К сожалению, бесхитростность не лучшее качество для политика. Чем в конкретном случае оно обернулось во взаимоотношениях Москвы и Тель-Авива, я вам рассказывал.
— Все, не устаю повторять, познается в сравнении. После Шимона Переса, с порога отвергшего российское посредничество в регионе, меня не могли не привлечь слова Нетаньяху в октябре 1996 года: «Россия должна присутствовать здесь. Мы ценим ее роль как сопредседателя Мадридской мирной конференции». Это разница? Наше знакомство состоялось, когда я был министром иностранных дел, а Нетаньяху только возглавил правительство. Многие арабы предупреждали, что он неприемлем для переговоров. Часть американцев тоже считает: Нетаньяху трудно сдвинуть с места. Но я придерживаюсь мнения, что с ним можно конструктивно разговаривать.
Мой тогдашний приезд в Израиль совпал с возросшей напряженностью на линии прекращения огня между Израилем и Сирией. Дамаск подозревал, что израильтяне в ближайшее время собираются ударить по Сирии и в преддверии этого активизируются в военном плане, проводят на Голанских высотах маневры.

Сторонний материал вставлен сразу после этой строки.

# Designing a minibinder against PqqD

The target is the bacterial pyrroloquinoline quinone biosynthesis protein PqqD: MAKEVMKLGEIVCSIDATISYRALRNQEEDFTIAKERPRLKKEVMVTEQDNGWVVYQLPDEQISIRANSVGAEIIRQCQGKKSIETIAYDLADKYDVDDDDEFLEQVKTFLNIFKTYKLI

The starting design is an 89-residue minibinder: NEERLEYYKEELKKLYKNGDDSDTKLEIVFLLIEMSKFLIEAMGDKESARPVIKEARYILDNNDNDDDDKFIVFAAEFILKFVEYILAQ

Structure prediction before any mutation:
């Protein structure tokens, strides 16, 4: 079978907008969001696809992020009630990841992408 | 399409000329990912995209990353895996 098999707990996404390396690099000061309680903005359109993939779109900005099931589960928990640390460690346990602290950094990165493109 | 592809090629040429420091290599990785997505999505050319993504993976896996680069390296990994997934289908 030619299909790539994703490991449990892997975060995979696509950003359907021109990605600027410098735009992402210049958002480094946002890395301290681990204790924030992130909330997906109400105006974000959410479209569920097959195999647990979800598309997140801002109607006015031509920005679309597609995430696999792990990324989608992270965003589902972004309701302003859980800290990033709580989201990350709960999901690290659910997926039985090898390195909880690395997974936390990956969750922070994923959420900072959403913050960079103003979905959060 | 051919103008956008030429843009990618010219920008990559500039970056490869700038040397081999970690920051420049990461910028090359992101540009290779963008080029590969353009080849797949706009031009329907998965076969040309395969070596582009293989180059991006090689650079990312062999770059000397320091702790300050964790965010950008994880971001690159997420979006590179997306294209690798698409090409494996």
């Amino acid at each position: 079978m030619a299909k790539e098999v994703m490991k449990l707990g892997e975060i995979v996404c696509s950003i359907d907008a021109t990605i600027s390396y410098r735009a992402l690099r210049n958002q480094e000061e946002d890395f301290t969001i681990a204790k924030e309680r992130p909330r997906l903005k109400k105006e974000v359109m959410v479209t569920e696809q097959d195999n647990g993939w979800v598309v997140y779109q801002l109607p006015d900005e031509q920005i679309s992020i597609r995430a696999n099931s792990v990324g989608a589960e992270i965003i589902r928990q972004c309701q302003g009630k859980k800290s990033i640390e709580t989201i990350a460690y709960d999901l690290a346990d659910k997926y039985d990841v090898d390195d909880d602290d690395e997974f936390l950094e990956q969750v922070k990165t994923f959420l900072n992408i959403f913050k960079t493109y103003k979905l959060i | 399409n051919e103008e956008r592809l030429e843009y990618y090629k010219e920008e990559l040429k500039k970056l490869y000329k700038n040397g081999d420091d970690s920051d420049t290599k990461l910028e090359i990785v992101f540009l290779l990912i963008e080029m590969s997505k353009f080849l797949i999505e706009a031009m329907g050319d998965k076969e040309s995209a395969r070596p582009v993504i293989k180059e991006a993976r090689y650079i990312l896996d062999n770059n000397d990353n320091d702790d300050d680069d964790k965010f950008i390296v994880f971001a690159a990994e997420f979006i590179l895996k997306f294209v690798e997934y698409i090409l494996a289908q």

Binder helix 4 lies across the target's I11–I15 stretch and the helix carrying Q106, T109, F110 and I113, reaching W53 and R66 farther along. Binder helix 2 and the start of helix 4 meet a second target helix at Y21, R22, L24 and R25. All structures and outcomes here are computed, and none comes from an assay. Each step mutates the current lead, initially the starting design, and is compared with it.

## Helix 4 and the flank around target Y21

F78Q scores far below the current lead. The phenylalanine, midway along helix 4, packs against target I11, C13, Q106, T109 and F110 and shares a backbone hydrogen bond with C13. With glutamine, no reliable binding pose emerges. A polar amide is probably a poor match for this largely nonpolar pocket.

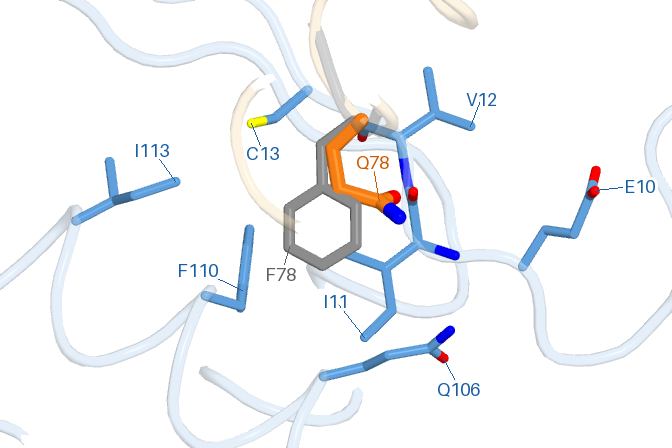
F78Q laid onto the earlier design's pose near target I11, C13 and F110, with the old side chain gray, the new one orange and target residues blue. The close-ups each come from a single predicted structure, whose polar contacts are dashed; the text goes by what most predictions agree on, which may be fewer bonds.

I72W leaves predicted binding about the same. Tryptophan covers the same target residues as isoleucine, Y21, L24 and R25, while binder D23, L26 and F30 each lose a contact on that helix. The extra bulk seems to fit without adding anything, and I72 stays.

Израиль же полагал, что продвижение элитарных сирийских частей к высотам свидетельствует о намерении Дамаска начать наступление и захватить на Голанских высотах плацдарм. Обе стороны не были настроены на новый военный конфликт (что касается Сирии, то еще из моих разговоров с Хафезом Асадом, отцом нынешнего президента, знаю: Сирия никогда не хотела воевать с Израилем один на один). Однако каждую сторону переполняла жгучая подозрительность.
Нетаньяху меня с осторожностью попросил: «Не могли бы вы сейчас на пресс-конференции сказать, что Россия против нарушения соглашения о прекращении огня между Сирией и Израилем?» Я ответил: «Конечно». И сказал. Для Нетаньяху стало неожиданностью также мое согласие выполнить еще одну просьбу: снова полететь в Дамаск и передать Асаду слова о незаинтересованности Израиля в войне. Сирия подтвердила, что и она не намерена нарушать соглашение. В результате такой «челночной дипломатии» у нас с Нетаньяху сложились хорошие контакты. Мне просто было ему сказать то, что с предшественниками было бы затруднительно.
Не в пример многим из них Нетаньяху готов был обсуждать «больные» темы, выслушивать и безапелляционно не отвергать реалистичные предложения. Я принимал его и министра иностранных дел Ариэля Шарона в Москве, уже став председателем правительства. Ельцин болел, и мы с супругой давали прием в честь израильской делегации. Накануне сказал Нетаньяху то, что считал чрезвычайно важным: «Вы заинтересованы в безопасности? Тогда объявите сирийцам, что готовы оставить Голанские высоты, уйти с их территории, но при наличии ста ifs (если). Если будет осуществлена демилитаризация, организовано совместное патрулирование и т. д. и т. п.». Биби ничего не ответил… Однако возможность подобным образом ставить перед собеседником вопрос, предлагать ему маневр подразумевает обоюдную расположенность к откровенному диалогу.
Думаю, Нетаньяху, сегодня отступающий от того, что было наработано правительством Ольмерта с арабами и в Аннаполисе, еще не сказал последнего слова. Он, без сомнения, ярый защитник интересов Израиля. После поездки в США и переговоров с Бараком Обамой объявил, что согласен на создание палестинского государства при двух условиях. Первое: его демилитаризация. Но это — полусуверенитет, так как позволяет вторгаться на палестинскую территорию и делать, что заблагорассудится. Второе условие: признание всеми арабскими странами еврейского характера Израиля. На деле оно означает отказ даже от формального права на возвращение палестинских беженцев.